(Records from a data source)
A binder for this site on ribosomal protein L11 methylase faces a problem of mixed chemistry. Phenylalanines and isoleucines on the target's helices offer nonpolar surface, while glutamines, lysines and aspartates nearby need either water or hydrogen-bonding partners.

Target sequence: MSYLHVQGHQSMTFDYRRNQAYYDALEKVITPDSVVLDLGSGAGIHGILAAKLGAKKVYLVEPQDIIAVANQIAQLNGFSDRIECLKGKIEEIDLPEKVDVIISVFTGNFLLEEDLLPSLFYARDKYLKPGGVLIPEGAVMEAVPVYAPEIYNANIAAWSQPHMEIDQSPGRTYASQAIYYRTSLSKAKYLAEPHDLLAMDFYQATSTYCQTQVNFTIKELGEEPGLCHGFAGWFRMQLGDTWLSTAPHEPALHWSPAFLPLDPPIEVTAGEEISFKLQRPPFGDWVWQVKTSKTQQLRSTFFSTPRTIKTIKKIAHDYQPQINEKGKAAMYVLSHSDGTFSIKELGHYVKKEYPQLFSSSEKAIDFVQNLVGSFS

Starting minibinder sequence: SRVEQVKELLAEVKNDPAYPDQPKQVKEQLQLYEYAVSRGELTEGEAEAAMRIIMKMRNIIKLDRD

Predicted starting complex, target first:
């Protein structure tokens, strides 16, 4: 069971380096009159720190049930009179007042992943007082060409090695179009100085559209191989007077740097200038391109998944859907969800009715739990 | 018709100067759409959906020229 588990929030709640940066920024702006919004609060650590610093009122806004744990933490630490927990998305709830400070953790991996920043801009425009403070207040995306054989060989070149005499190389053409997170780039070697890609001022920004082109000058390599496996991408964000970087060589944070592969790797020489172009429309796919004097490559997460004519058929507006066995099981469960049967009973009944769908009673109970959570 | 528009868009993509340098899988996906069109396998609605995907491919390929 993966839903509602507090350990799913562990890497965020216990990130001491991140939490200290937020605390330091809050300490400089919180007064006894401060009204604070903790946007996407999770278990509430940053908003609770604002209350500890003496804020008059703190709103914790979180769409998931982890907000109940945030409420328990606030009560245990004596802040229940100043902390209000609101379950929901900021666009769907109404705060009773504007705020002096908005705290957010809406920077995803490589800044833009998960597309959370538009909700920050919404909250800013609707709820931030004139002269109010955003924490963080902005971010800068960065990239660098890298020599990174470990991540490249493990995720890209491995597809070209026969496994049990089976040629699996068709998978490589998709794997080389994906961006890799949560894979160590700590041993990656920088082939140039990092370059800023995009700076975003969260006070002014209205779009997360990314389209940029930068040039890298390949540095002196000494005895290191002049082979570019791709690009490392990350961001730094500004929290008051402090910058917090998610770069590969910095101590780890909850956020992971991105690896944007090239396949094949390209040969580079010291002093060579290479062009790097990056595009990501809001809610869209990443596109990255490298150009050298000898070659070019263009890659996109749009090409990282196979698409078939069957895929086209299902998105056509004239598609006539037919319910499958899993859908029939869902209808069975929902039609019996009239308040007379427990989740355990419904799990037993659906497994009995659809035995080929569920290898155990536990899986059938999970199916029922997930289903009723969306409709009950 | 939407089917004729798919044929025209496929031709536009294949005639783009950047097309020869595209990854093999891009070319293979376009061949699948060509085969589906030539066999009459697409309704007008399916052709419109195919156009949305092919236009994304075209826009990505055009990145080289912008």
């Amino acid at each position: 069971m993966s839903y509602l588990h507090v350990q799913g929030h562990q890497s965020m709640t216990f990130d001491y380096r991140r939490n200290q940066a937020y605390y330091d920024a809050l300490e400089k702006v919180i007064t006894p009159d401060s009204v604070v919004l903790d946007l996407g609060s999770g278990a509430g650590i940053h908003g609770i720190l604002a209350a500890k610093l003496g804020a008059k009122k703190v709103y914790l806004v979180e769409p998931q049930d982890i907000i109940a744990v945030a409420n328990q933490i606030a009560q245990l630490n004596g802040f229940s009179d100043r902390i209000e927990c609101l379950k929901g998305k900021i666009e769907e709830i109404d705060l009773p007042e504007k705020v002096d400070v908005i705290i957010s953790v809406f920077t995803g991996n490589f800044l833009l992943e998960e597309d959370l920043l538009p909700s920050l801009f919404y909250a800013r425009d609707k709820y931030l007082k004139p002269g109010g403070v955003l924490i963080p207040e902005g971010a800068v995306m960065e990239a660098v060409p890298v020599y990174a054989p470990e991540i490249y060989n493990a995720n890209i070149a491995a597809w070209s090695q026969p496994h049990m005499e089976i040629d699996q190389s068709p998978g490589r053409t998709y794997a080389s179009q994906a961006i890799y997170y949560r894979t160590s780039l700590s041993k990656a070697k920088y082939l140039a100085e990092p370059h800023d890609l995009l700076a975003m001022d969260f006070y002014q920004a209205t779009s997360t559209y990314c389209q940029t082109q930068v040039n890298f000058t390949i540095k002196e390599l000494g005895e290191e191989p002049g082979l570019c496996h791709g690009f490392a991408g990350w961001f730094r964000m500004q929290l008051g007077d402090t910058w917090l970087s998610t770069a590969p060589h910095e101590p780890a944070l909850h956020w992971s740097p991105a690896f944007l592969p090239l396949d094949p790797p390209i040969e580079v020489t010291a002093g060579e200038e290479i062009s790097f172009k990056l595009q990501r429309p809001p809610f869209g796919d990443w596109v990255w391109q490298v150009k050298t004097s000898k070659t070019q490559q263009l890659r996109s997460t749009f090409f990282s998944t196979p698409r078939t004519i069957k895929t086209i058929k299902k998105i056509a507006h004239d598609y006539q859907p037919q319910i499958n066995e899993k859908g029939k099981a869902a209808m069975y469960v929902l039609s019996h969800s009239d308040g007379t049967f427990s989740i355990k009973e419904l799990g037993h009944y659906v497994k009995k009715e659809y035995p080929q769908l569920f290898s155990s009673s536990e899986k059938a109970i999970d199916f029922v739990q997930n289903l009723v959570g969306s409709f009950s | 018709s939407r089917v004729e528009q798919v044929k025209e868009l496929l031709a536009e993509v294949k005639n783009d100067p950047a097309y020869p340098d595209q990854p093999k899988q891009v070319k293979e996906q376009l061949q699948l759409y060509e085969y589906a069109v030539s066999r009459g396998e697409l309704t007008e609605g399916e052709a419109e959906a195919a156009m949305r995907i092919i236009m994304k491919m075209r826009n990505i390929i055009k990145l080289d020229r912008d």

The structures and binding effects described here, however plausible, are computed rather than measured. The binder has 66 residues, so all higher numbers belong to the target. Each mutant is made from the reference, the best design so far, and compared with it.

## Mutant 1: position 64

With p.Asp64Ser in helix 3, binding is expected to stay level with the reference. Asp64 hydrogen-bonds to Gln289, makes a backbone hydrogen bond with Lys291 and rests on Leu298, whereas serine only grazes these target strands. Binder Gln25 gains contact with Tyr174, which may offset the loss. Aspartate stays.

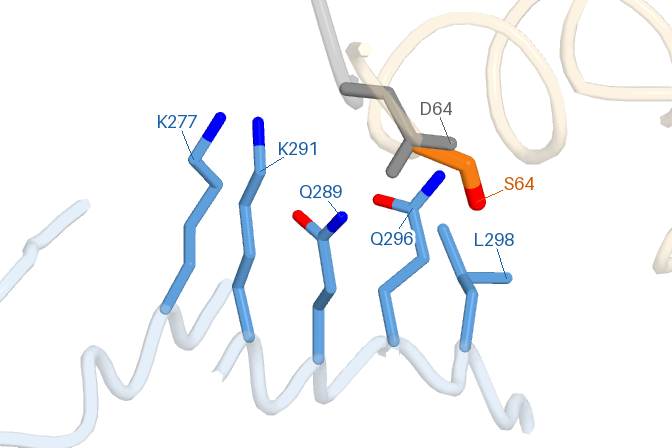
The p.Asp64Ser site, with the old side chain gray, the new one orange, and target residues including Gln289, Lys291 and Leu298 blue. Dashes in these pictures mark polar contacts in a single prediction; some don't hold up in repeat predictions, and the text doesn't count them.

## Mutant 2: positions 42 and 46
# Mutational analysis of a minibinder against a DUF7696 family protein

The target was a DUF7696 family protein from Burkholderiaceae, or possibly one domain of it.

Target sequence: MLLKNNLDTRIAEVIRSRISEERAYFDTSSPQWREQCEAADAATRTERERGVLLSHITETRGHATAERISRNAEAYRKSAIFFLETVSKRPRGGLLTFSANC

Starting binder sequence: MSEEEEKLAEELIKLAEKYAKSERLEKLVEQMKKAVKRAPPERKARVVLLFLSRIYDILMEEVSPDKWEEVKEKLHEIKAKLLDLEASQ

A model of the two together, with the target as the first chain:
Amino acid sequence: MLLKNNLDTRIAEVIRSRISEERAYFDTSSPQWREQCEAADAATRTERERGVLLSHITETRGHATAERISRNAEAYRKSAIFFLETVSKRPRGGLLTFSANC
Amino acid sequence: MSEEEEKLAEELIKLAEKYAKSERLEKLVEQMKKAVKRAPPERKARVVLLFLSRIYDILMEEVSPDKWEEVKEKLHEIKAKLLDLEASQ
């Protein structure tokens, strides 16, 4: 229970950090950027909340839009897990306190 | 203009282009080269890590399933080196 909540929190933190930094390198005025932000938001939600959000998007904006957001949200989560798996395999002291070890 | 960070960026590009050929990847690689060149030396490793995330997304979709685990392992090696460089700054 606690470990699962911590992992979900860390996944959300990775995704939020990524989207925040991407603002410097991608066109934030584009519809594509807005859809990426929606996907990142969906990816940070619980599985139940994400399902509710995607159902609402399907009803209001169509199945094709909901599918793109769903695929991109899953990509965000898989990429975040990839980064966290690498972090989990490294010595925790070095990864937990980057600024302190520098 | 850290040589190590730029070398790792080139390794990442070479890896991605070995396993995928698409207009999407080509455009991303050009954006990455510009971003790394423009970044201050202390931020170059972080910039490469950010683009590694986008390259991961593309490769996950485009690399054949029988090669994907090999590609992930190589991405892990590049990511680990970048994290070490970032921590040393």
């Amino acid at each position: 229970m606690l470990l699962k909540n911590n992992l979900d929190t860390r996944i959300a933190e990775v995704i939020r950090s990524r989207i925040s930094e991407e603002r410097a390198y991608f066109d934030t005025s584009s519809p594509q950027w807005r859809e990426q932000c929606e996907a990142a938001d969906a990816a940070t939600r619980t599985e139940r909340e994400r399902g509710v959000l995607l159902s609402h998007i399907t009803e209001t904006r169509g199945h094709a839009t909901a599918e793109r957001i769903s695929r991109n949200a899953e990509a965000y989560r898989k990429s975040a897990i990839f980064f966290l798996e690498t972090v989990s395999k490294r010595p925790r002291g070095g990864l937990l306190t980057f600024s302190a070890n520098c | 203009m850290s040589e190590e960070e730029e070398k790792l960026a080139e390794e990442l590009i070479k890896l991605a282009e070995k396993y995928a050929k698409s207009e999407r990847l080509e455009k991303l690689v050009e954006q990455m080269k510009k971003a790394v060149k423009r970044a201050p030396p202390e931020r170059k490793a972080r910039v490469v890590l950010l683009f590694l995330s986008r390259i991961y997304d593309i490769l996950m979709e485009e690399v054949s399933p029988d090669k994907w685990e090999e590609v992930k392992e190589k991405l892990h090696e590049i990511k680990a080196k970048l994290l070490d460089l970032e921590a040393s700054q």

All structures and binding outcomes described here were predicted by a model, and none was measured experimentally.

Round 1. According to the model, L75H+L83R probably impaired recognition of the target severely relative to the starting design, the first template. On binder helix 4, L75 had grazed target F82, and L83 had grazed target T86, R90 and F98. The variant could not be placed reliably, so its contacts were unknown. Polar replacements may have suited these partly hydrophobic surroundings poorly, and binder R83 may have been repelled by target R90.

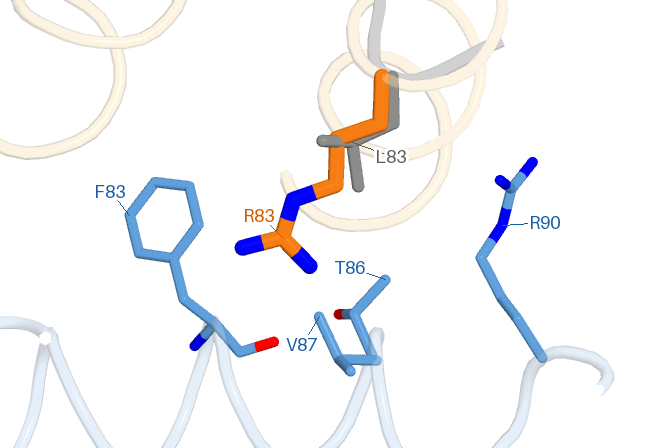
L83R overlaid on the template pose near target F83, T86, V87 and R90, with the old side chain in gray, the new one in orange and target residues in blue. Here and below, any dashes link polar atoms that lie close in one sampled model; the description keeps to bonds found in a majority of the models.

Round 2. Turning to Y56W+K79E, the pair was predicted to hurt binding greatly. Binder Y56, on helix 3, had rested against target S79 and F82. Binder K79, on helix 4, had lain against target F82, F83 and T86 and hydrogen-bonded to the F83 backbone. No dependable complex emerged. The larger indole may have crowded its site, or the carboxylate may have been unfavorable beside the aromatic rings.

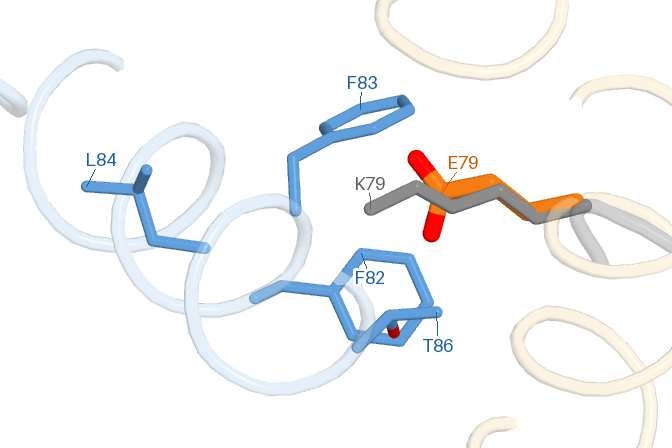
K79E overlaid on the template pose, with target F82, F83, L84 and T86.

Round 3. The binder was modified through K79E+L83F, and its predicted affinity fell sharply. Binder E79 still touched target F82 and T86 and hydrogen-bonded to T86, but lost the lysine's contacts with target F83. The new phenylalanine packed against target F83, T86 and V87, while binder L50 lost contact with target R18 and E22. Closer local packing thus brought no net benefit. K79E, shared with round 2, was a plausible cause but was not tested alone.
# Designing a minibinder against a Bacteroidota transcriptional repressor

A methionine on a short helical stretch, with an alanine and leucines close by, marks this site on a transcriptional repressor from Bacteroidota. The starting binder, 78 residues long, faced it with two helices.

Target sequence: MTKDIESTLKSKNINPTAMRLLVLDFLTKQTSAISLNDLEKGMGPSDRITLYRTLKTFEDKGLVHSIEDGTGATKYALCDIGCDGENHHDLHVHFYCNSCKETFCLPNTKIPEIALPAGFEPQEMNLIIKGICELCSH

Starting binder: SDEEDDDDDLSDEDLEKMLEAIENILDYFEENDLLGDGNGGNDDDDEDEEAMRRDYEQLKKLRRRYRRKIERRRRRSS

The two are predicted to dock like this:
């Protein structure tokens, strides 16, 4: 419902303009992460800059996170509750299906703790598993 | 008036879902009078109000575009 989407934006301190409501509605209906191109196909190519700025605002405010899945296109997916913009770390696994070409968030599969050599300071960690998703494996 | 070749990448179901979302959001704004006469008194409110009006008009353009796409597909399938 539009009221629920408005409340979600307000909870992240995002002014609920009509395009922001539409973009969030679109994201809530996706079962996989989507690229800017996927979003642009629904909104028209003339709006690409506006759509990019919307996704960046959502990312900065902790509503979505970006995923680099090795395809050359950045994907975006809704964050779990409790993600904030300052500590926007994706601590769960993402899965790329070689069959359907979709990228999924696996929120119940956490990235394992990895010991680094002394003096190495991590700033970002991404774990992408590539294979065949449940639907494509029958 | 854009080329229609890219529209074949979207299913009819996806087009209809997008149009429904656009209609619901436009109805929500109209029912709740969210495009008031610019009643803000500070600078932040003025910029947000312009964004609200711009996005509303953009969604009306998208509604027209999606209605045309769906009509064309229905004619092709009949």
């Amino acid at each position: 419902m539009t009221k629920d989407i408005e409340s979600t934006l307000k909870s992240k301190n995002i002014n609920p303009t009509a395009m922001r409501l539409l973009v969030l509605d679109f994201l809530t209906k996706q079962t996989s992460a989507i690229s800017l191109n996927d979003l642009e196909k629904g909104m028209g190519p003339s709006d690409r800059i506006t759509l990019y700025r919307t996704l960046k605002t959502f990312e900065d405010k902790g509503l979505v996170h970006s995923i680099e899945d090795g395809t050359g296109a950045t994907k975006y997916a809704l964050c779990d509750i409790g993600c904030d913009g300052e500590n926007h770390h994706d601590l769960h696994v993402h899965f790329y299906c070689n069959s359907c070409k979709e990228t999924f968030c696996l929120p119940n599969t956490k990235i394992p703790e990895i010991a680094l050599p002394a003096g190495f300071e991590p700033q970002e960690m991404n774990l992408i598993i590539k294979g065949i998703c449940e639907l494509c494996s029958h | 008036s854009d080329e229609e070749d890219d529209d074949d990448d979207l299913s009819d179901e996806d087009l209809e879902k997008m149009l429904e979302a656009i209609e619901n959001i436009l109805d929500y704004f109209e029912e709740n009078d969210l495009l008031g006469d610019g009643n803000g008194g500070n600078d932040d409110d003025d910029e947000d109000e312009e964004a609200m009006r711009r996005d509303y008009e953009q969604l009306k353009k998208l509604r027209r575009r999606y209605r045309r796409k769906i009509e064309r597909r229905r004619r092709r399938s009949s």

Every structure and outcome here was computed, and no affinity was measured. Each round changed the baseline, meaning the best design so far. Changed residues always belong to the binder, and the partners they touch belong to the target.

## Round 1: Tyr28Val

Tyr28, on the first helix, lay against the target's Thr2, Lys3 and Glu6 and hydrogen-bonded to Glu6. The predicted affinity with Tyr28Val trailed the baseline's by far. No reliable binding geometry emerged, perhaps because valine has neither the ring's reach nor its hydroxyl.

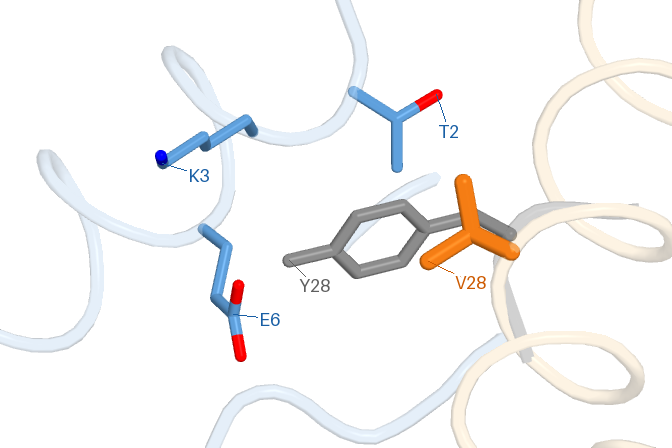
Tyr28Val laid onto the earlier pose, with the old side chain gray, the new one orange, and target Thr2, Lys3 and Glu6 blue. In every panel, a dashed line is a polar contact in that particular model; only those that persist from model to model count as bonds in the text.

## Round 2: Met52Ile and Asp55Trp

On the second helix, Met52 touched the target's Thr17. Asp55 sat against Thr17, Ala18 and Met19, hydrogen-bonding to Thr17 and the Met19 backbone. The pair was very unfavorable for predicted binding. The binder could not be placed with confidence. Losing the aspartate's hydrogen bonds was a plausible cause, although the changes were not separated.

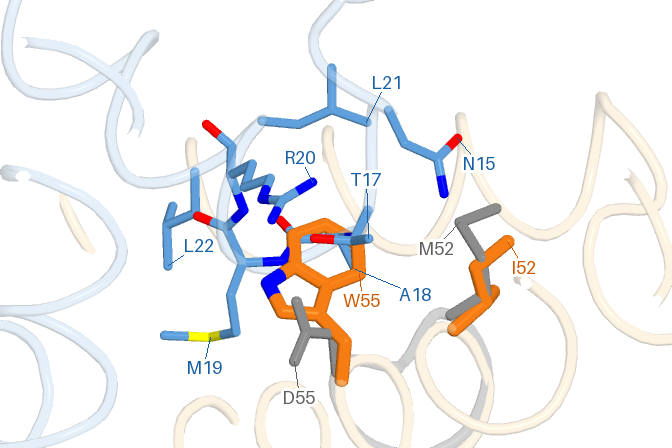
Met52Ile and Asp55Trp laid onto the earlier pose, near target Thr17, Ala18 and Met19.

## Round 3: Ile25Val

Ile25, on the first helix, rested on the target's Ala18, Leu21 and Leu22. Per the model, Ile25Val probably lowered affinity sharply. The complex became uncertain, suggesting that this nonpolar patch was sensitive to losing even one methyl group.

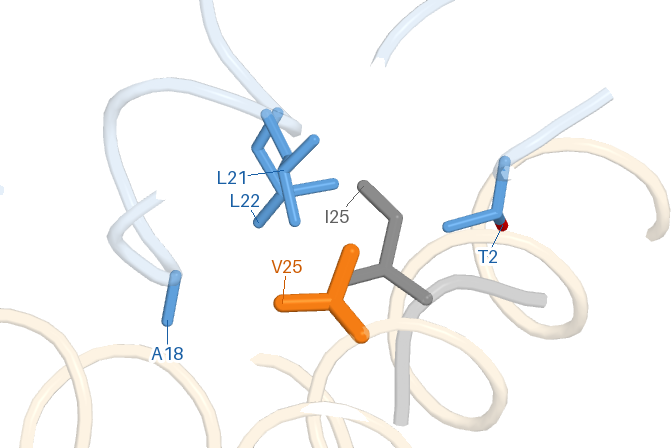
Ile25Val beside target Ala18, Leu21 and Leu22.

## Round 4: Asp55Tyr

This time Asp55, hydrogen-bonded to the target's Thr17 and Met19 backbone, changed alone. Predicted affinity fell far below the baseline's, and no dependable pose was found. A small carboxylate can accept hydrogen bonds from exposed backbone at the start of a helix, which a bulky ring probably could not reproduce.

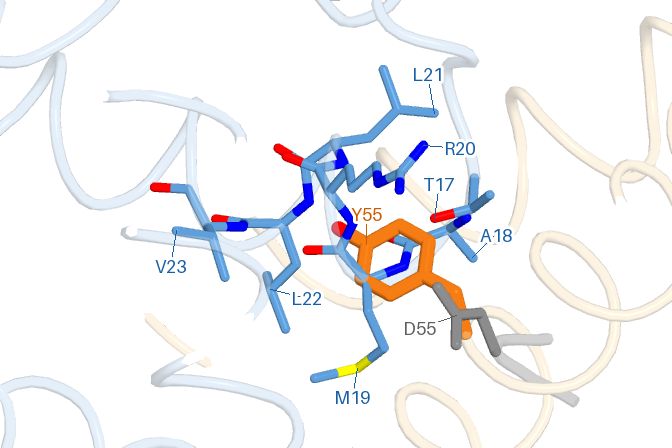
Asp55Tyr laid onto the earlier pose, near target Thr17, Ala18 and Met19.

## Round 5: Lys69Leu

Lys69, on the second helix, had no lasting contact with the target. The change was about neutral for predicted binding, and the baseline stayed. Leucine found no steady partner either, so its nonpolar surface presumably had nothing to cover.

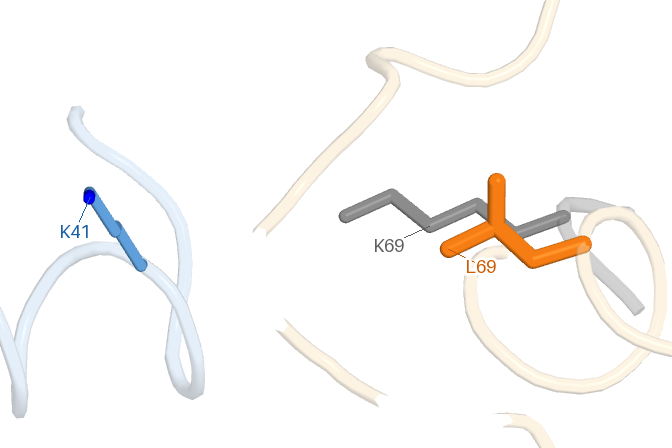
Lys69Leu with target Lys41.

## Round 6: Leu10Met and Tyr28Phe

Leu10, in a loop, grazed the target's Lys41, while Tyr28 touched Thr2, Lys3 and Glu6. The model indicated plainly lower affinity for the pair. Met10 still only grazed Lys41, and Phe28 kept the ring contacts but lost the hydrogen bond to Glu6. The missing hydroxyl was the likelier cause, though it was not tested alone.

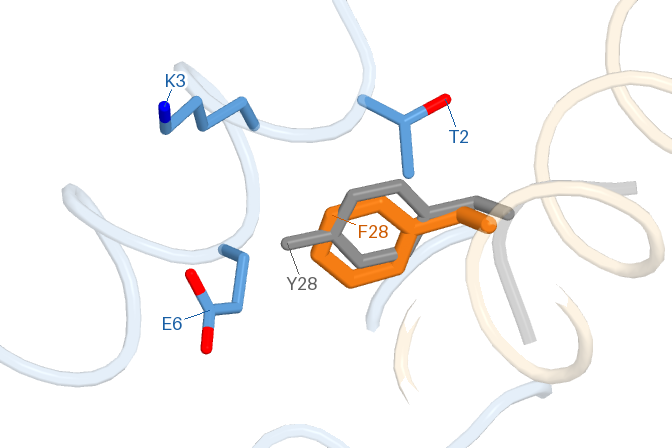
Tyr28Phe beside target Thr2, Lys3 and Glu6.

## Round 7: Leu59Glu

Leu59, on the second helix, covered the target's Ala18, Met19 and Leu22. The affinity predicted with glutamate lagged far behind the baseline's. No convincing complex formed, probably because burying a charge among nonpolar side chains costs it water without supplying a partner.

*Requirement*. Take the line containing "Asp55Tyr laid onto" and all lines after it to the end of the data above, and reproduce them exactly, leaving out pictures. Nothing else belongs in the copy.

*Response*.
Asp55Tyr laid onto the earlier pose, near target Thr17, Ala18 and Met19.

## Round 5: Lys69Leu

Lys69, on the second helix, had no lasting contact with the target. The change was about neutral for predicted binding, and the baseline stayed. Leucine found no steady partner either, so its nonpolar surface presumably had nothing to cover.

Lys69Leu with target Lys41.

## Round 6: Leu10Met and Tyr28Phe

Leu10, in a loop, grazed the target's Lys41, while Tyr28 touched Thr2, Lys3 and Glu6. The model indicated plainly lower affinity for the pair. Met10 still only grazed Lys41, and Phe28 kept the ring contacts but lost the hydrogen bond to Glu6. The missing hydroxyl was the likelier cause, though it was not tested alone.

Tyr28Phe beside target Thr2, Lys3 and Glu6.

## Round 7: Leu59Glu

Leu59, on the second helix, covered the target's Ala18, Met19 and Leu22. The affinity predicted with glutamate lagged far behind the baseline's. No convincing complex formed, probably because burying a charge among nonpolar side chains costs it water without supplying a partner.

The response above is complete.